> _Records from a data collection_:
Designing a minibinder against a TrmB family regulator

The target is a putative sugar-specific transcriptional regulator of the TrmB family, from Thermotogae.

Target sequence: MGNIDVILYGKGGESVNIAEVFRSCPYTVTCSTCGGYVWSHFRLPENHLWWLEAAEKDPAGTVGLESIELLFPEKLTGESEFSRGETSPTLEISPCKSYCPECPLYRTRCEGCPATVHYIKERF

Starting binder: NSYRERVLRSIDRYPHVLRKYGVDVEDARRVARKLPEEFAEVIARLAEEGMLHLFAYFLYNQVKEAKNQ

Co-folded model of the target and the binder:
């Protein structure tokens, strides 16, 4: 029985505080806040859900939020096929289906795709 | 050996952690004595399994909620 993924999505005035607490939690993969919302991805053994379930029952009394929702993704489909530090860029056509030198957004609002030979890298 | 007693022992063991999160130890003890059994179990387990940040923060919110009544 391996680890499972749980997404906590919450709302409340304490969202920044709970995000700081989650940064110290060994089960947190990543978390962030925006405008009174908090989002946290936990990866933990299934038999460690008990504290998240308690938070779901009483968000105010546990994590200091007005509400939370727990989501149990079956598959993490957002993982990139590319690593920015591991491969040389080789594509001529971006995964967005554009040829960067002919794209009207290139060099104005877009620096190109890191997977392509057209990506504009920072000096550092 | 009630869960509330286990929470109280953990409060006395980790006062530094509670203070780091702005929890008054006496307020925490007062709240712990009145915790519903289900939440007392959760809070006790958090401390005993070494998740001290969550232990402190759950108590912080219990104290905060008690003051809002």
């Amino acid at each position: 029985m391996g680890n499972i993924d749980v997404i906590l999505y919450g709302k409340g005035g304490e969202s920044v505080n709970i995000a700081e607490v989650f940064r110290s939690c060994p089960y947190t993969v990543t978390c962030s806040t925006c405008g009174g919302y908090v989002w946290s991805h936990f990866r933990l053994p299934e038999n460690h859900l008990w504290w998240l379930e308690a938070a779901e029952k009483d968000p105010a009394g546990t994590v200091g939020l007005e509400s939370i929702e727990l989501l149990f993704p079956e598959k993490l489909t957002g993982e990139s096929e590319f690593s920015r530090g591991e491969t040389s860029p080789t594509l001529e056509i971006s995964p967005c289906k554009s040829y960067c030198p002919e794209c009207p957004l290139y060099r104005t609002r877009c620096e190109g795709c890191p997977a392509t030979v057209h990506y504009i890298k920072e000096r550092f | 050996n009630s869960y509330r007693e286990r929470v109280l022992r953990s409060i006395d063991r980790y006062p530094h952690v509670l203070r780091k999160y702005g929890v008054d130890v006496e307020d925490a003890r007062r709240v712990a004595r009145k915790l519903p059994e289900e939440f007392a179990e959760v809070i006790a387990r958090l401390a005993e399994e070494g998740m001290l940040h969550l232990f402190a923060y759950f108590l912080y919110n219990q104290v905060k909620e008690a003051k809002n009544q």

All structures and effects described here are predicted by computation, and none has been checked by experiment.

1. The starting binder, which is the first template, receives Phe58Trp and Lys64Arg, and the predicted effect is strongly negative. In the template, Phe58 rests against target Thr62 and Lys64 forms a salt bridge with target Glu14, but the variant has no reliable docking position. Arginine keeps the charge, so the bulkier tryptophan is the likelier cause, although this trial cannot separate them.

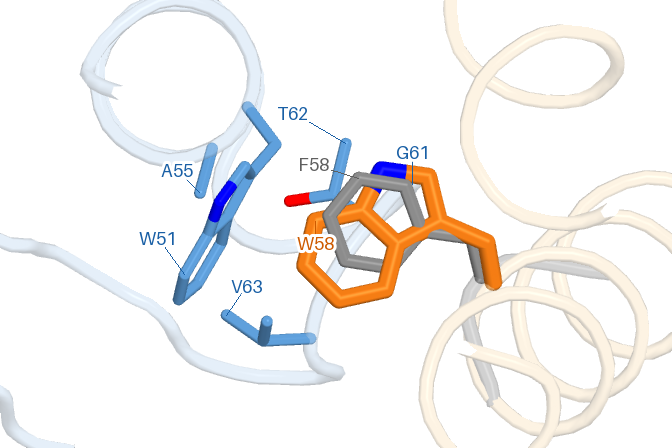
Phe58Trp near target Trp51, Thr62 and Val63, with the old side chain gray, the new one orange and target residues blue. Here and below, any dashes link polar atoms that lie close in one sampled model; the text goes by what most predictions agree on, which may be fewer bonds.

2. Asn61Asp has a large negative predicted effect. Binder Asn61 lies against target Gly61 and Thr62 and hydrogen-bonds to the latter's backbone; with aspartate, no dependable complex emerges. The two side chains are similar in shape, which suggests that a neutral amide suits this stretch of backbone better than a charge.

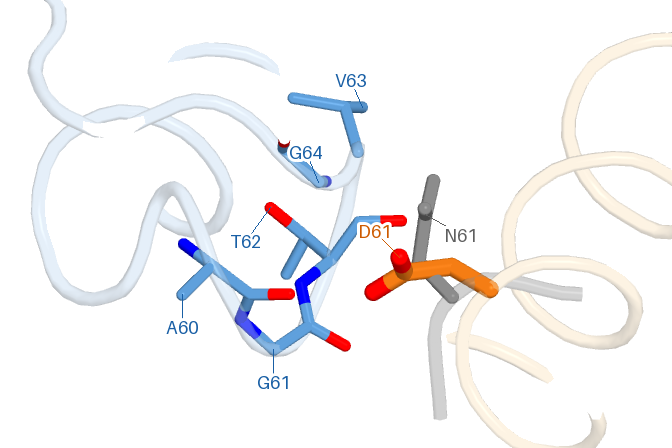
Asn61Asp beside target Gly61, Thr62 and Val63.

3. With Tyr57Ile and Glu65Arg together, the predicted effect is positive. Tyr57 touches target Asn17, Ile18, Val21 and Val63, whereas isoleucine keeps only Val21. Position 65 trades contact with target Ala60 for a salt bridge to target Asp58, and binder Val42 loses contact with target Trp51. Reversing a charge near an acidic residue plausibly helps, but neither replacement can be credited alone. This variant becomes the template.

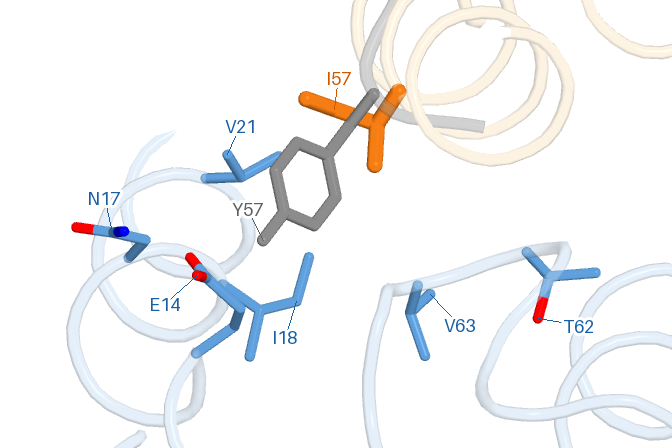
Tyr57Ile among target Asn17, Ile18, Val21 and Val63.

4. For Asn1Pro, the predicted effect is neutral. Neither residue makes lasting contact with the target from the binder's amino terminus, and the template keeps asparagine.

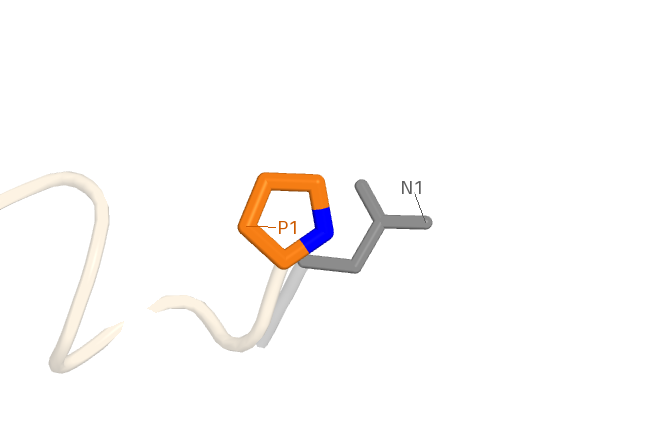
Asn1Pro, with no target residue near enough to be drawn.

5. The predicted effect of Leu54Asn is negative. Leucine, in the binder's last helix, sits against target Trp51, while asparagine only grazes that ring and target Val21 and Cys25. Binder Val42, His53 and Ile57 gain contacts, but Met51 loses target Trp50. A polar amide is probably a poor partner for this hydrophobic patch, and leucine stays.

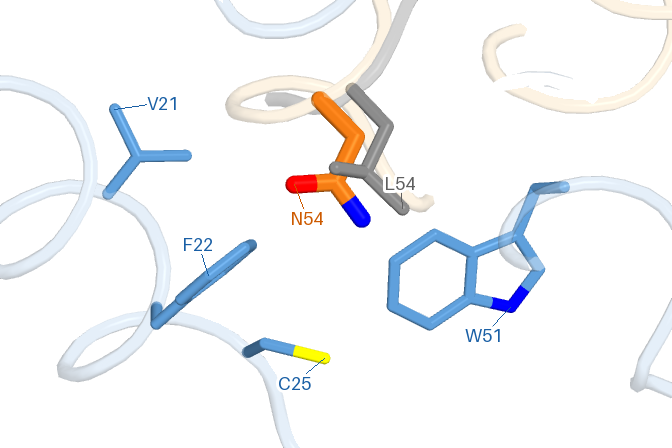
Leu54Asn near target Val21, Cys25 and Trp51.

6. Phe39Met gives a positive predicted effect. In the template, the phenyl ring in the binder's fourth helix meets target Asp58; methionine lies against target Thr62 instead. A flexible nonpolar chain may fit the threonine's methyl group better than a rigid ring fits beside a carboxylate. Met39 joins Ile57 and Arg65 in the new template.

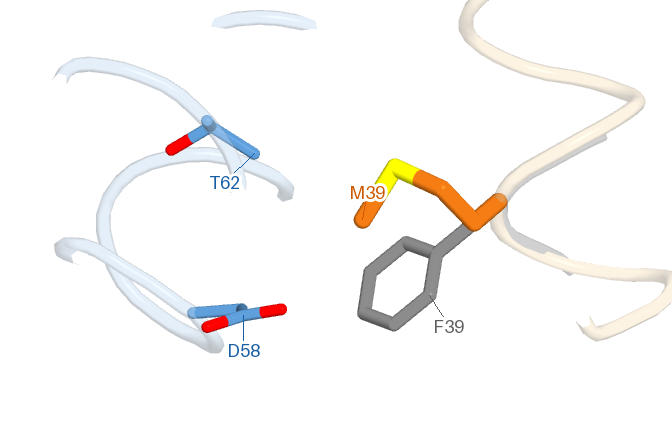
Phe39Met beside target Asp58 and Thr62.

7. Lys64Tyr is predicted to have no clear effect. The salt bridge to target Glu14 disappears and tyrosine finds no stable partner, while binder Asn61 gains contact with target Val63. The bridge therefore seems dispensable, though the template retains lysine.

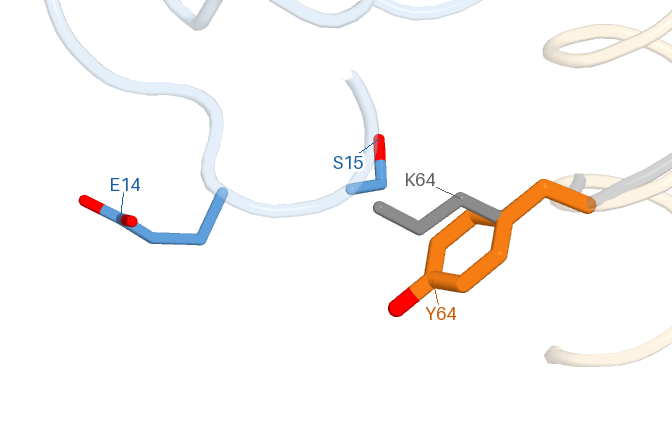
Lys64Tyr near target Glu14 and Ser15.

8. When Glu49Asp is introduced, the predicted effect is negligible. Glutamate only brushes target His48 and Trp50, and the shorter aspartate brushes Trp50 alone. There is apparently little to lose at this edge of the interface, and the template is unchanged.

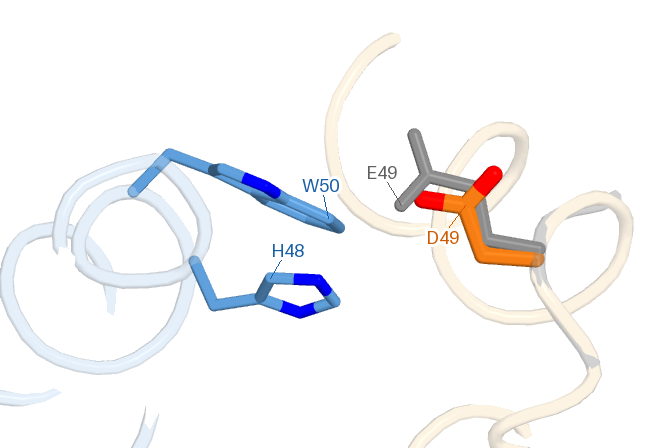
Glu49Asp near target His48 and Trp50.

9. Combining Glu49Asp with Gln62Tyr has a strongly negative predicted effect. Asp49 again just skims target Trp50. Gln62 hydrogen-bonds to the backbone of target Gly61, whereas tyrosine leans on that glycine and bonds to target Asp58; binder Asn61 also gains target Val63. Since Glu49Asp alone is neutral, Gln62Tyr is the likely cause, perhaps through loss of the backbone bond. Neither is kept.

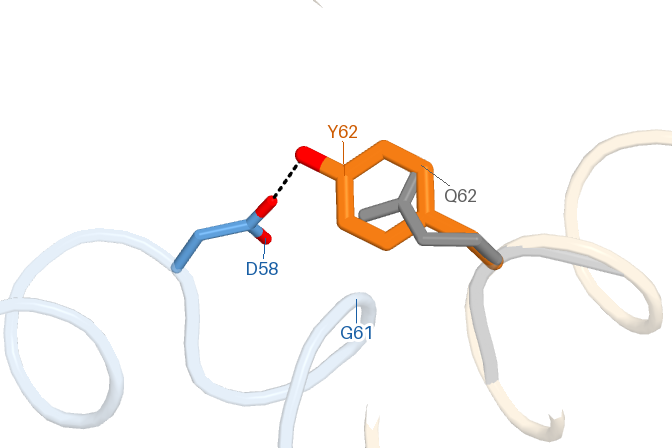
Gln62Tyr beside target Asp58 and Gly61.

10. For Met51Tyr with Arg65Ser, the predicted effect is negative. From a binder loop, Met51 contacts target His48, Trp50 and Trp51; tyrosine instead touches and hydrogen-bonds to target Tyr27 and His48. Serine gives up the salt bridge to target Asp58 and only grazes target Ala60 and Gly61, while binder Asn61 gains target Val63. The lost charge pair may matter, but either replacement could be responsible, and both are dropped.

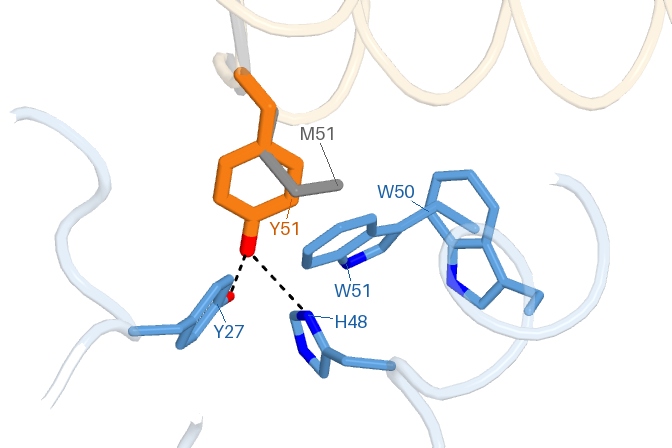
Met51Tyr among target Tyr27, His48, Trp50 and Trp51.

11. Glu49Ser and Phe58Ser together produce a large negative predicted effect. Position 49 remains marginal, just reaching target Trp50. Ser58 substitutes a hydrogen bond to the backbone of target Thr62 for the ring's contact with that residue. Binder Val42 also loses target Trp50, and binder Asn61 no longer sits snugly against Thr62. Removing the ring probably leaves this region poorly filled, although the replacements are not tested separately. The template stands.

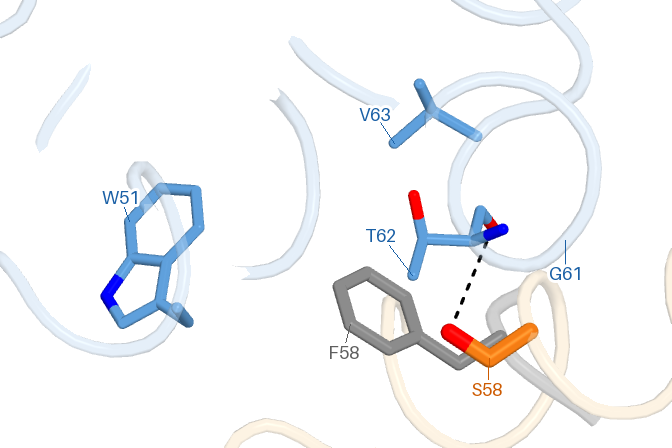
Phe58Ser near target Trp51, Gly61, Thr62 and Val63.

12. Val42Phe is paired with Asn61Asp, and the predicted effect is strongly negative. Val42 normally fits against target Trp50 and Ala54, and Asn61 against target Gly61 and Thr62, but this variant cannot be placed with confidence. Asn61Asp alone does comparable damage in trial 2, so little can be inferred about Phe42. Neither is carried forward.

> _Work required_: Word for word, copy out each record; do not include pictures.

> _Task answer_:
Designing a minibinder against a TrmB family regulator

The target is a putative sugar-specific transcriptional regulator of the TrmB family, from Thermotogae.

Target sequence: MGNIDVILYGKGGESVNIAEVFRSCPYTVTCSTCGGYVWSHFRLPENHLWWLEAAEKDPAGTVGLESIELLFPEKLTGESEFSRGETSPTLEISPCKSYCPECPLYRTRCEGCPATVHYIKERF

Starting binder: NSYRERVLRSIDRYPHVLRKYGVDVEDARRVARKLPEEFAEVIARLAEEGMLHLFAYFLYNQVKEAKNQ

Co-folded model of the target and the binder:
């Protein structure tokens, strides 16, 4: 029985505080806040859900939020096929289906795709 | 050996952690004595399994909620 993924999505005035607490939690993969919302991805053994379930029952009394929702993704489909530090860029056509030198957004609002030979890298 | 007693022992063991999160130890003890059994179990387990940040923060919110009544 391996680890499972749980997404906590919450709302409340304490969202920044709970995000700081989650940064110290060994089960947190990543978390962030925006405008009174908090989002946290936990990866933990299934038999460690008990504290998240308690938070779901009483968000105010546990994590200091007005509400939370727990989501149990079956598959993490957002993982990139590319690593920015591991491969040389080789594509001529971006995964967005554009040829960067002919794209009207290139060099104005877009620096190109890191997977392509057209990506504009920072000096550092 | 009630869960509330286990929470109280953990409060006395980790006062530094509670203070780091702005929890008054006496307020925490007062709240712990009145915790519903289900939440007392959760809070006790958090401390005993070494998740001290969550232990402190759950108590912080219990104290905060008690003051809002």
């Amino acid at each position: 029985m391996g680890n499972i993924d749980v997404i906590l999505y919450g709302k409340g005035g304490e969202s920044v505080n709970i995000a700081e607490v989650f940064r110290s939690c060994p089960y947190t993969v990543t978390c962030s806040t925006c405008g009174g919302y908090v989002w946290s991805h936990f990866r933990l053994p299934e038999n460690h859900l008990w504290w998240l379930e308690a938070a779901e029952k009483d968000p105010a009394g546990t994590v200091g939020l007005e509400s939370i929702e727990l989501l149990f993704p079956e598959k993490l489909t957002g993982e990139s096929e590319f690593s920015r530090g591991e491969t040389s860029p080789t594509l001529e056509i971006s995964p967005c289906k554009s040829y960067c030198p002919e794209c009207p957004l290139y060099r104005t609002r877009c620096e190109g795709c890191p997977a392509t030979v057209h990506y504009i890298k920072e000096r550092f | 050996n009630s869960y509330r007693e286990r929470v109280l022992r953990s409060i006395d063991r980790y006062p530094h952690v509670l203070r780091k999160y702005g929890v008054d130890v006496e307020d925490a003890r007062r709240v712990a004595r009145k915790l519903p059994e289900e939440f007392a179990e959760v809070i006790a387990r958090l401390a005993e399994e070494g998740m001290l940040h969550l232990f402190a923060y759950f108590l912080y919110n219990q104290v905060k909620e008690a003051k809002n009544q």

All structures and effects described here are predicted by computation, and none has been checked by experiment.

1. The starting binder, which is the first template, receives Phe58Trp and Lys64Arg, and the predicted effect is strongly negative. In the template, Phe58 rests against target Thr62 and Lys64 forms a salt bridge with target Glu14, but the variant has no reliable docking position. Arginine keeps the charge, so the bulkier tryptophan is the likelier cause, although this trial cannot separate them.

Phe58Trp near target Trp51, Thr62 and Val63, with the old side chain gray, the new one orange and target residues blue. Here and below, any dashes link polar atoms that lie close in one sampled model; the text goes by what most predictions agree on, which may be fewer bonds.

2. Asn61Asp has a large negative predicted effect. Binder Asn61 lies against target Gly61 and Thr62 and hydrogen-bonds to the latter's backbone; with aspartate, no dependable complex emerges. The two side chains are similar in shape, which suggests that a neutral amide suits this stretch of backbone better than a charge.

Asn61Asp beside target Gly61, Thr62 and Val63.

3. With Tyr57Ile and Glu65Arg together, the predicted effect is positive. Tyr57 touches target Asn17, Ile18, Val21 and Val63, whereas isoleucine keeps only Val21. Position 65 trades contact with target Ala60 for a salt bridge to target Asp58, and binder Val42 loses contact with target Trp51. Reversing a charge near an acidic residue plausibly helps, but neither replacement can be credited alone. This variant becomes the template.

Tyr57Ile among target Asn17, Ile18, Val21 and Val63.

4. For Asn1Pro, the predicted effect is neutral. Neither residue makes lasting contact with the target from the binder's amino terminus, and the template keeps asparagine.

Asn1Pro, with no target residue near enough to be drawn.

5. The predicted effect of Leu54Asn is negative. Leucine, in the binder's last helix, sits against target Trp51, while asparagine only grazes that ring and target Val21 and Cys25. Binder Val42, His53 and Ile57 gain contacts, but Met51 loses target Trp50. A polar amide is probably a poor partner for this hydrophobic patch, and leucine stays.

Leu54Asn near target Val21, Cys25 and Trp51.

6. Phe39Met gives a positive predicted effect. In the template, the phenyl ring in the binder's fourth helix meets target Asp58; methionine lies against target Thr62 instead. A flexible nonpolar chain may fit the threonine's methyl group better than a rigid ring fits beside a carboxylate. Met39 joins Ile57 and Arg65 in the new template.

Phe39Met beside target Asp58 and Thr62.

7. Lys64Tyr is predicted to have no clear effect. The salt bridge to target Glu14 disappears and tyrosine finds no stable partner, while binder Asn61 gains contact with target Val63. The bridge therefore seems dispensable, though the template retains lysine.

Lys64Tyr near target Glu14 and Ser15.

8. When Glu49Asp is introduced, the predicted effect is negligible. Glutamate only brushes target His48 and Trp50, and the shorter aspartate brushes Trp50 alone. There is apparently little to lose at this edge of the interface, and the template is unchanged.

Glu49Asp near target His48 and Trp50.

9. Combining Glu49Asp with Gln62Tyr has a strongly negative predicted effect. Asp49 again just skims target Trp50. Gln62 hydrogen-bonds to the backbone of target Gly61, whereas tyrosine leans on that glycine and bonds to target Asp58; binder Asn61 also gains target Val63. Since Glu49Asp alone is neutral, Gln62Tyr is the likely cause, perhaps through loss of the backbone bond. Neither is kept.

Gln62Tyr beside target Asp58 and Gly61.

10. For Met51Tyr with Arg65Ser, the predicted effect is negative. From a binder loop, Met51 contacts target His48, Trp50 and Trp51; tyrosine instead touches and hydrogen-bonds to target Tyr27 and His48. Serine gives up the salt bridge to target Asp58 and only grazes target Ala60 and Gly61, while binder Asn61 gains target Val63. The lost charge pair may matter, but either replacement could be responsible, and both are dropped.

Met51Tyr among target Tyr27, His48, Trp50 and Trp51.

11. Glu49Ser and Phe58Ser together produce a large negative predicted effect. Position 49 remains marginal, just reaching target Trp50. Ser58 substitutes a hydrogen bond to the backbone of target Thr62 for the ring's contact with that residue. Binder Val42 also loses target Trp50, and binder Asn61 no longer sits snugly against Thr62. Removing the ring probably leaves this region poorly filled, although the replacements are not tested separately. The template stands.

Phe58Ser near target Trp51, Gly61, Thr62 and Val63.

12. Val42Phe is paired with Asn61Asp, and the predicted effect is strongly negative. Val42 normally fits against target Trp50 and Ala54, and Asn61 against target Gly61 and Thr62, but this variant cannot be placed with confidence. Asn61Asp alone does comparable damage in trial 2, so little can be inferred about Phe42. Neither is carried forward.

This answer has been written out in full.